** DATASET RECORDS follows **

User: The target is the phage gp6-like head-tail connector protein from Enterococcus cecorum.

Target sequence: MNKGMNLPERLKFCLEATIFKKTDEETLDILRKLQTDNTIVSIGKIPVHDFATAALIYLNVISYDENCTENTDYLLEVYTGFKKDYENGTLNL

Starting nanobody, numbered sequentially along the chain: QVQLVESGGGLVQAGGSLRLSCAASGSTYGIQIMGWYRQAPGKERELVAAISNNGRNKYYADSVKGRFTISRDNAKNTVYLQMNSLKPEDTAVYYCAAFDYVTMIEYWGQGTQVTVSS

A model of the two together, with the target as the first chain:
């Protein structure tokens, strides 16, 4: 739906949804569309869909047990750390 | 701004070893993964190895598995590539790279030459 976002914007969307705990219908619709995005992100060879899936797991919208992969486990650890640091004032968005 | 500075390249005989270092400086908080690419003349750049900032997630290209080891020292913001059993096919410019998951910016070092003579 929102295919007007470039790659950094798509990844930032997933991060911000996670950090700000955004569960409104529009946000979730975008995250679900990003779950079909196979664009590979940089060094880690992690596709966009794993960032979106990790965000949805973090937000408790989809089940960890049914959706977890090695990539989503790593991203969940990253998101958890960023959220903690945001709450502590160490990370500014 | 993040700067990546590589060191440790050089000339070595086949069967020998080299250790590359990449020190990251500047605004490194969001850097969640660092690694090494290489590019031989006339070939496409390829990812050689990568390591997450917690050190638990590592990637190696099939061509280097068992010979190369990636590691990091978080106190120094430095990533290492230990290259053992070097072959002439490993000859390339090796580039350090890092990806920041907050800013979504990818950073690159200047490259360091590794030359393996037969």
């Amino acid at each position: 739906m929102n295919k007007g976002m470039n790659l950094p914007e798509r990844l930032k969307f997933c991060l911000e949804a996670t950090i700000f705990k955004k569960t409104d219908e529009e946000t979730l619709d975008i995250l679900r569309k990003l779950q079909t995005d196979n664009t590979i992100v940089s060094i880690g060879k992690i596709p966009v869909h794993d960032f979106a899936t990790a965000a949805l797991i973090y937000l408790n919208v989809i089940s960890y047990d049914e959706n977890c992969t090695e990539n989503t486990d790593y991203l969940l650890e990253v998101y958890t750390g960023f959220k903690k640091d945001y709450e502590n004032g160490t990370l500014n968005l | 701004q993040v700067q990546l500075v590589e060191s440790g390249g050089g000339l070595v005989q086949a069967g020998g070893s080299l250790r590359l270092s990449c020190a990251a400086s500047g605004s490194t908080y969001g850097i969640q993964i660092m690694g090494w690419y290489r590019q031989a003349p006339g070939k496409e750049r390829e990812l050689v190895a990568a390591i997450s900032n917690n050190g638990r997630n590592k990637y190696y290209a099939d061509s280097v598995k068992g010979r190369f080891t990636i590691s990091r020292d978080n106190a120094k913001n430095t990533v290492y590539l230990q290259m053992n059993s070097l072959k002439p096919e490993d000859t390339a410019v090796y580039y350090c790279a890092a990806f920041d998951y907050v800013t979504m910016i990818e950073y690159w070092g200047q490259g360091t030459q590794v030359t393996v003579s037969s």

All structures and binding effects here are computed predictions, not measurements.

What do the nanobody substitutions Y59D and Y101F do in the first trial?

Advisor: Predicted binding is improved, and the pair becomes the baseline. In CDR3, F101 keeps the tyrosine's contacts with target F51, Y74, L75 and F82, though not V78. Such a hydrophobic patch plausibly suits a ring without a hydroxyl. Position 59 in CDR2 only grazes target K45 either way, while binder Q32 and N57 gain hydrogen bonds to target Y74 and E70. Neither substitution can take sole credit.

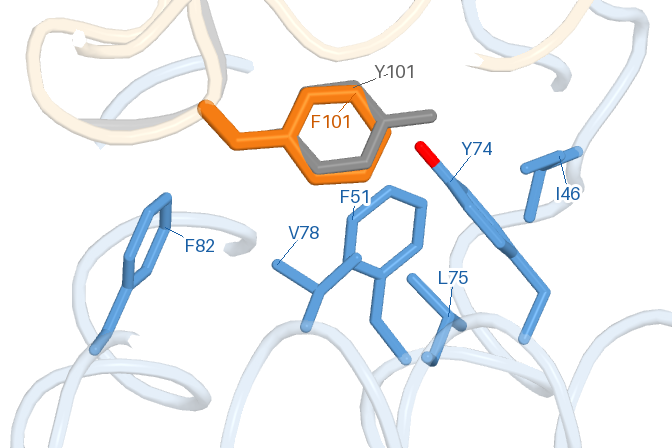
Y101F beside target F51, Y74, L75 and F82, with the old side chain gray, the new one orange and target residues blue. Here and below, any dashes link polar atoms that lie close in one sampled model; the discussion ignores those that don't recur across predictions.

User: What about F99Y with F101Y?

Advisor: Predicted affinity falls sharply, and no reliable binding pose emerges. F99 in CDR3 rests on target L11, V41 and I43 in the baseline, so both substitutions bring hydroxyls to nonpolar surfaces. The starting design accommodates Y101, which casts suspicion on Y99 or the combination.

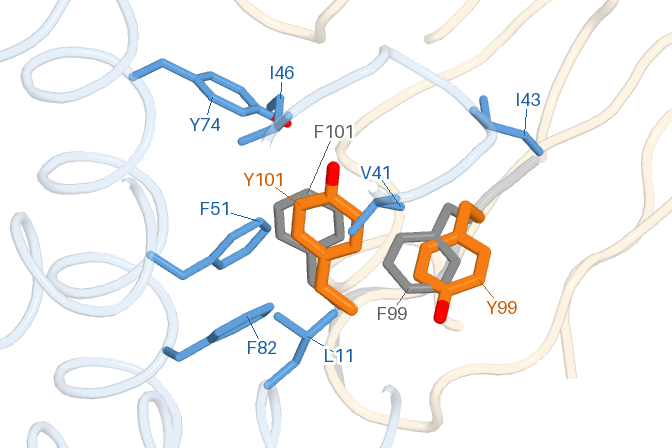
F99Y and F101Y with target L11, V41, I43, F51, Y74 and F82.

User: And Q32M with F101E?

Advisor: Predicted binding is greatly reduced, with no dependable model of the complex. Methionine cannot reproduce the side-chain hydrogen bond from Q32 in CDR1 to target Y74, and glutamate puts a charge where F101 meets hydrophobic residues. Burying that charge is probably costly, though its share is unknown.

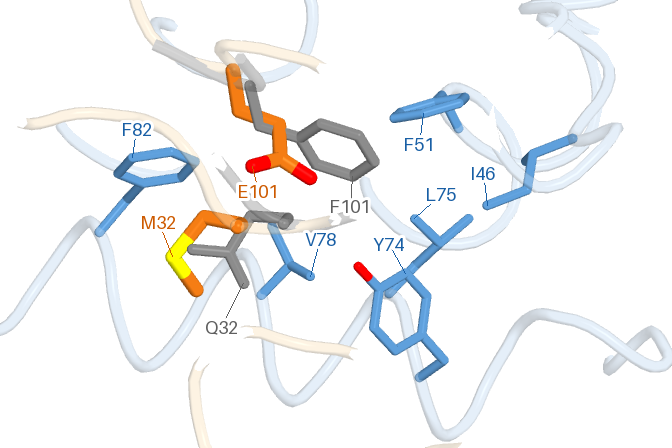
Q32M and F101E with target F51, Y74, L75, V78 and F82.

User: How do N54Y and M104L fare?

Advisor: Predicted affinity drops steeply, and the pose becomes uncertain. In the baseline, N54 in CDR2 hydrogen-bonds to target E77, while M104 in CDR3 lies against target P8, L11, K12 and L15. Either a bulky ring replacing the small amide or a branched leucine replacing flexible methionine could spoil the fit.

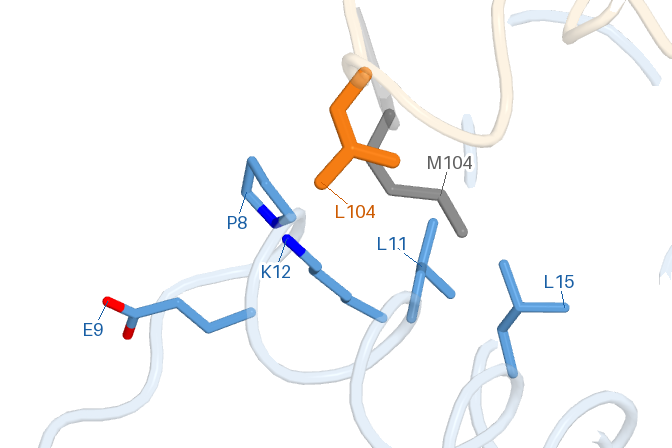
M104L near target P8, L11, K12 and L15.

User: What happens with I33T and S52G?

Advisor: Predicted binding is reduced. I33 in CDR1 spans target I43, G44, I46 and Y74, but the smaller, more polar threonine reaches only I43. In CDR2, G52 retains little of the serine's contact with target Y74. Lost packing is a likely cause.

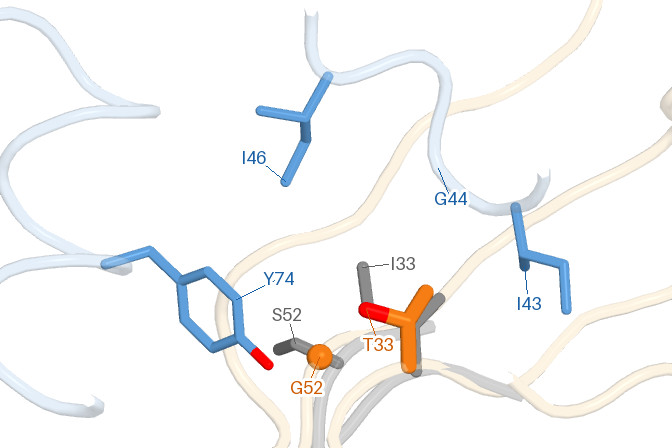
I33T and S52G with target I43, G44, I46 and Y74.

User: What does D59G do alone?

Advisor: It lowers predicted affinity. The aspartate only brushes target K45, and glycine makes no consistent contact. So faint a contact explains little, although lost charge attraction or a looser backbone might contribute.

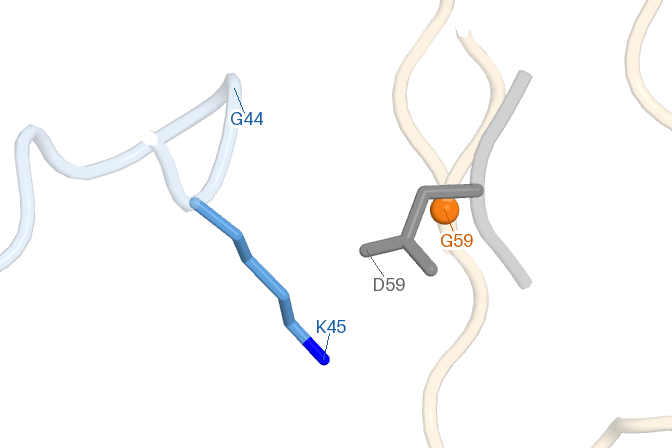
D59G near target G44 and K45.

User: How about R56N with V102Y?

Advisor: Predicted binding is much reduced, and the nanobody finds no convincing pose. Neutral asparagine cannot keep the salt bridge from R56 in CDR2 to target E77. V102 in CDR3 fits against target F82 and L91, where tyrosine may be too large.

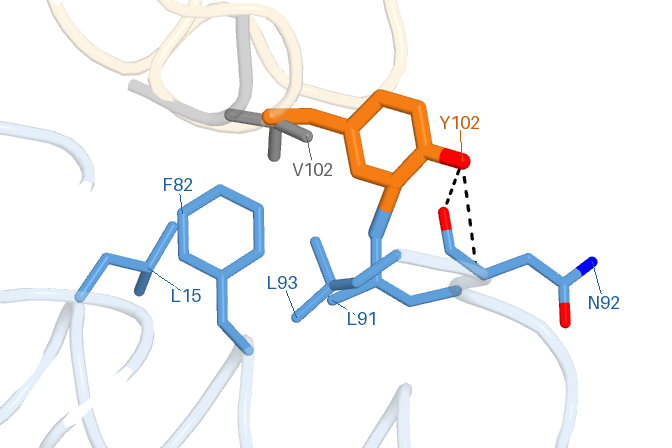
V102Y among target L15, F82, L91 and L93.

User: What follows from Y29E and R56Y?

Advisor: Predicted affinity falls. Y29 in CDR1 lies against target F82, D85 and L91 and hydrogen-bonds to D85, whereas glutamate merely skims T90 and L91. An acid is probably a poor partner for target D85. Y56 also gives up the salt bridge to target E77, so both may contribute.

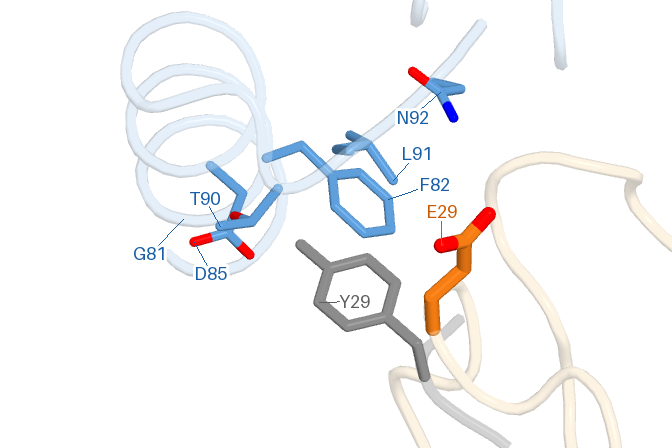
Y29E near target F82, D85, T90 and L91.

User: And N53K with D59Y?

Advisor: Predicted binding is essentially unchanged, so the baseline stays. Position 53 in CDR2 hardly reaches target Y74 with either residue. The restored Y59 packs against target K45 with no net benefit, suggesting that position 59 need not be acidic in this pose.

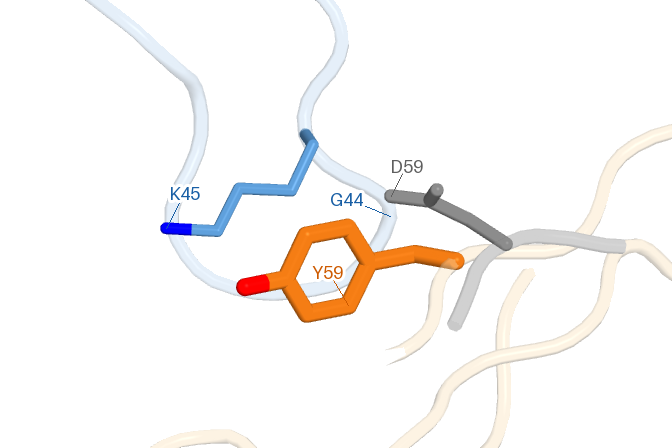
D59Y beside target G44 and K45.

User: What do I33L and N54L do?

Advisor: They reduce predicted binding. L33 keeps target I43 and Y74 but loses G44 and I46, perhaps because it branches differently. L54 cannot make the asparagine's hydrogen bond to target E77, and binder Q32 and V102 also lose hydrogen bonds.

** End of DATASET RECORDS **

ACTIVITY
Output only the lines above from the line that holds "Advisor: Predicted binding is much" through the line that holds "User: What follows from Y29E and R56Y?", both ends included, and exclude pictures.

EXERCISE ANSWER
Advisor: Predicted binding is much reduced, and the nanobody finds no convincing pose. Neutral asparagine cannot keep the salt bridge from R56 in CDR2 to target E77. V102 in CDR3 fits against target F82 and L91, where tyrosine may be too large.

V102Y among target L15, F82, L91 and L93.

User: What follows from Y29E and R56Y?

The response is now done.